The Cowboy Channel Canada
- The Cowboy Channel Canada logo
- Country: Canada
- Broadcast area: National
- Headquarters: Edmonton, Alberta

Programming
- Picture format: 1080i (HDTV)

Ownership
- Owner: Wild TV Inc.
- Sister channels: RFD-TV Canada Water Television Network Wild TV

History
- Launched: February 1, 2020 (5 years ago)

Links
- Website: thecowboychannel.ca

= The Cowboy Channel Canada =

The Cowboy Channel Canada is a Canadian English language licence-exempted specialty channel broadcasting programming dedicated to western sports and the western lifestyle airing programs such as rodeo, bull riding, team roping, reining, barrel racing, and other western sports genres, along with western fashion, music, and movies.
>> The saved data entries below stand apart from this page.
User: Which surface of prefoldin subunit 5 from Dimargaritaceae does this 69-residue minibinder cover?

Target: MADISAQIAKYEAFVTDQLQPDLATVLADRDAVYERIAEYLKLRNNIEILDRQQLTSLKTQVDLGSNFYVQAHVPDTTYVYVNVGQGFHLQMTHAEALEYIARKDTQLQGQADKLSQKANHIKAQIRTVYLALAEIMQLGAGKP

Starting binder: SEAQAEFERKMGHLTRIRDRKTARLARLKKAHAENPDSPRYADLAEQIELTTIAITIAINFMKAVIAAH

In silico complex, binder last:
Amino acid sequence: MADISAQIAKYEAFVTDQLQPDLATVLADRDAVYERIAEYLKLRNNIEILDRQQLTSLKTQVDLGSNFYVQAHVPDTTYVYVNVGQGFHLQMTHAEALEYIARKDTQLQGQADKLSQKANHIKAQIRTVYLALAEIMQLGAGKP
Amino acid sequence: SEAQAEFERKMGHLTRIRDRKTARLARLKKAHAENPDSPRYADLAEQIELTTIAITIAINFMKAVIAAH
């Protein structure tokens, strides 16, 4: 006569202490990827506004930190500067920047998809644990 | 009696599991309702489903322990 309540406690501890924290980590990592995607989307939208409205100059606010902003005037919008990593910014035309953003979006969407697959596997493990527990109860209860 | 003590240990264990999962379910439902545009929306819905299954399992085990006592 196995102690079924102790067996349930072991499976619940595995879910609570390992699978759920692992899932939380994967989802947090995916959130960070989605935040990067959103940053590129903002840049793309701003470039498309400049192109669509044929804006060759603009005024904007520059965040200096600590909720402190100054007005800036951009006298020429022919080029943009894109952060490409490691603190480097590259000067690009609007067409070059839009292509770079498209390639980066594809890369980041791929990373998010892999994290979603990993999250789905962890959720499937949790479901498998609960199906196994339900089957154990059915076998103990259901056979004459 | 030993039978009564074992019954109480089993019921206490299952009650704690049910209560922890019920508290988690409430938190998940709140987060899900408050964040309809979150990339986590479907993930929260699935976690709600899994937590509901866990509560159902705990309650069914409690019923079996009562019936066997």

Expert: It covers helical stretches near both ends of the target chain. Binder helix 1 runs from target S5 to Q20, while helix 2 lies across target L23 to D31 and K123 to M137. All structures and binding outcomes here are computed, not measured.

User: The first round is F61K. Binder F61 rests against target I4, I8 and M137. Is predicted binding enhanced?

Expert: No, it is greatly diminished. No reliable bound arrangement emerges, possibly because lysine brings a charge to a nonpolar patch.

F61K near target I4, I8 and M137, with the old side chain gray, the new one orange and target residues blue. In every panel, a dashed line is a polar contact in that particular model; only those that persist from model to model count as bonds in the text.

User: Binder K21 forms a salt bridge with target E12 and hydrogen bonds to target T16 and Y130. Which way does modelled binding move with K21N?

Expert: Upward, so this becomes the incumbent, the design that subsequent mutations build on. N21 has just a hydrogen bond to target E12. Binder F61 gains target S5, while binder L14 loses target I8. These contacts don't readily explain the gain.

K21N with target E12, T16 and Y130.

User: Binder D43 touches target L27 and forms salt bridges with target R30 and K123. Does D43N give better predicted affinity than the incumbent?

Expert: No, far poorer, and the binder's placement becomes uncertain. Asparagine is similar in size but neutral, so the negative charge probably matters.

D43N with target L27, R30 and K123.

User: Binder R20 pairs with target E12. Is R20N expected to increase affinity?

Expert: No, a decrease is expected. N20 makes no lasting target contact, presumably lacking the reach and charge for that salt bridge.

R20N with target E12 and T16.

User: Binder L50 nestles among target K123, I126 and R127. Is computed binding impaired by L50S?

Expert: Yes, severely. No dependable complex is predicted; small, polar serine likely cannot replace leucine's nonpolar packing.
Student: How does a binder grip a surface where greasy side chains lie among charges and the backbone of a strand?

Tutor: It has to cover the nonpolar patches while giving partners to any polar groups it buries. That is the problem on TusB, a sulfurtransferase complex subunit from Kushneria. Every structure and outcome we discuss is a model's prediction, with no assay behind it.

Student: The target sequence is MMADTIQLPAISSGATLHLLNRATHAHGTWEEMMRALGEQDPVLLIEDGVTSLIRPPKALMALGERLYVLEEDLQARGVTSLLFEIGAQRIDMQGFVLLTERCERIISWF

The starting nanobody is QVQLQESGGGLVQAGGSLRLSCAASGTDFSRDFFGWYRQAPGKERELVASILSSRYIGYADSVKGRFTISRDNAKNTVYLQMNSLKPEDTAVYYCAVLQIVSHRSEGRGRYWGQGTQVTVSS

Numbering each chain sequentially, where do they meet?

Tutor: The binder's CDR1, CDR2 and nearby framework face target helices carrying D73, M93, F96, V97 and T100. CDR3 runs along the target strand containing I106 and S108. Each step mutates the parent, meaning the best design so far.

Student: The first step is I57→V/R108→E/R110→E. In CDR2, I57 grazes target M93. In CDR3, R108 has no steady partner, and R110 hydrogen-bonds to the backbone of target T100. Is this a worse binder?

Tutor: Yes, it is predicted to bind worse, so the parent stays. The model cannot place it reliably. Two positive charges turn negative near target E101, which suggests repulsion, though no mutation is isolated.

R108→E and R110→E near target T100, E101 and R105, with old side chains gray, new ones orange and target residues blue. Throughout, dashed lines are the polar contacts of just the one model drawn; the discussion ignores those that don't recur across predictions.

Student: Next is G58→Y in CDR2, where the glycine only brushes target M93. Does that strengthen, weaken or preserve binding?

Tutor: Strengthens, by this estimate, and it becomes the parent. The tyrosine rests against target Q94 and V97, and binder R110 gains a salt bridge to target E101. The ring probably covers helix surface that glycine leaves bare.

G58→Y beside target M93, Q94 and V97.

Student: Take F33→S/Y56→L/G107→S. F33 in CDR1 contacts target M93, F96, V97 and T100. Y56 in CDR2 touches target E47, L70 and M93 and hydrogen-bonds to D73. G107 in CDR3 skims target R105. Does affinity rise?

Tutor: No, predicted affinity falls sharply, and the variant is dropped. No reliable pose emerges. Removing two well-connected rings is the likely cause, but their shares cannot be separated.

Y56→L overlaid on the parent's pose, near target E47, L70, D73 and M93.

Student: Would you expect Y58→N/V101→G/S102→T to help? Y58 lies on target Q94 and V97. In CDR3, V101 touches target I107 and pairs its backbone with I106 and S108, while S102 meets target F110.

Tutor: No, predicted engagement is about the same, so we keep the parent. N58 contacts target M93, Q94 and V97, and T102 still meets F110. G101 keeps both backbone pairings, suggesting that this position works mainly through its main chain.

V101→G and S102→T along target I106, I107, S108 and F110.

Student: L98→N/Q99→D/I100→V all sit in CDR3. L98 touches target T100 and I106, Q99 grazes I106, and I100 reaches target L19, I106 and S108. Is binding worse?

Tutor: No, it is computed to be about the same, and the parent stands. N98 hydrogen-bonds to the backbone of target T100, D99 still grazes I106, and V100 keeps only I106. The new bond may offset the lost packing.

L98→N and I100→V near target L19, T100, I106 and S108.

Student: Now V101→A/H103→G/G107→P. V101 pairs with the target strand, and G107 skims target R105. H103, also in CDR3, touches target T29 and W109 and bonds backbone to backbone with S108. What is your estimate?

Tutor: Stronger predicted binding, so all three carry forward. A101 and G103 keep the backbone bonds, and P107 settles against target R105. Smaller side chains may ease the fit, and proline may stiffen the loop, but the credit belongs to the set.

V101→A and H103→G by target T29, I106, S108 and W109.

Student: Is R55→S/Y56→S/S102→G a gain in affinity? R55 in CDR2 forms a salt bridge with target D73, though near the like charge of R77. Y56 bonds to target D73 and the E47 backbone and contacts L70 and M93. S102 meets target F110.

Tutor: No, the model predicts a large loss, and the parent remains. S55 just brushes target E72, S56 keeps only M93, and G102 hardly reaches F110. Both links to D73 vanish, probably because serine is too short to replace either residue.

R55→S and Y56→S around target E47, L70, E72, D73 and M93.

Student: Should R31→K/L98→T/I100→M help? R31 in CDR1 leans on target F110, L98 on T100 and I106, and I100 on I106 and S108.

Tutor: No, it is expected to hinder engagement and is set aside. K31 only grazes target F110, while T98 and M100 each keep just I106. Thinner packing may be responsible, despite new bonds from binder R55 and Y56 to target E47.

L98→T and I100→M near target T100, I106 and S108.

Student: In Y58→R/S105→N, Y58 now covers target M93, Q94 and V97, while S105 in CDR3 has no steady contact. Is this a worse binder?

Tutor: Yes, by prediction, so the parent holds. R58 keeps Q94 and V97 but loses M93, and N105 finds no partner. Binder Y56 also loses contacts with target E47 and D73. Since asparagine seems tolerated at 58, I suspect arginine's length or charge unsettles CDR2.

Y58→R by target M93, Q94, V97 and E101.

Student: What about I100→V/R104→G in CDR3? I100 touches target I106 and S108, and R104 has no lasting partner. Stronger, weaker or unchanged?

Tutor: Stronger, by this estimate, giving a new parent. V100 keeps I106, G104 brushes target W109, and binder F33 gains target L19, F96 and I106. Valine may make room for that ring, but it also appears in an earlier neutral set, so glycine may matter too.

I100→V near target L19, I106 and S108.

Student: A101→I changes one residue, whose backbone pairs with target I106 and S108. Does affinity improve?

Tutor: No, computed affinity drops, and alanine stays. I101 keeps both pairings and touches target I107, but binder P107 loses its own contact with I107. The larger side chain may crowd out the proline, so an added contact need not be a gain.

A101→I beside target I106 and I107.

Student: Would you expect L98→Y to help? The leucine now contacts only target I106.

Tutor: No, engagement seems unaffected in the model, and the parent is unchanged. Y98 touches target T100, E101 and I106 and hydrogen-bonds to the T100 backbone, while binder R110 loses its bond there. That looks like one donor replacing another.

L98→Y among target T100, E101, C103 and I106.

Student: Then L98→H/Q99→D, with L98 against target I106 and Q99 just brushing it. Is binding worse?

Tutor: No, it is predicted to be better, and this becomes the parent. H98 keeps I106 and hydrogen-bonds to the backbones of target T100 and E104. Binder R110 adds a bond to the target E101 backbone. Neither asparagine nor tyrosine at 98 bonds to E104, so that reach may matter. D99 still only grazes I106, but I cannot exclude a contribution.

The channel is owned by Ryan Kohler through Wild TV Inc.

==History==

The channel launched on February 1, 2020, on Shaw Direct television systems in high definition through a partnership with Rural Media Group, licensing the brand and majority of its content from its U.S. counterpart, The Cowboy Channel.

Logo used from 2020 to early 2022

In 2023, Rural Media Group signed a multi-year agreement with the Canadian Professional Rodeo Association to telecast and stream their major events, including the Canadian Finals Rodeo, on The Cowboy Channel Canada through December 31, 2027.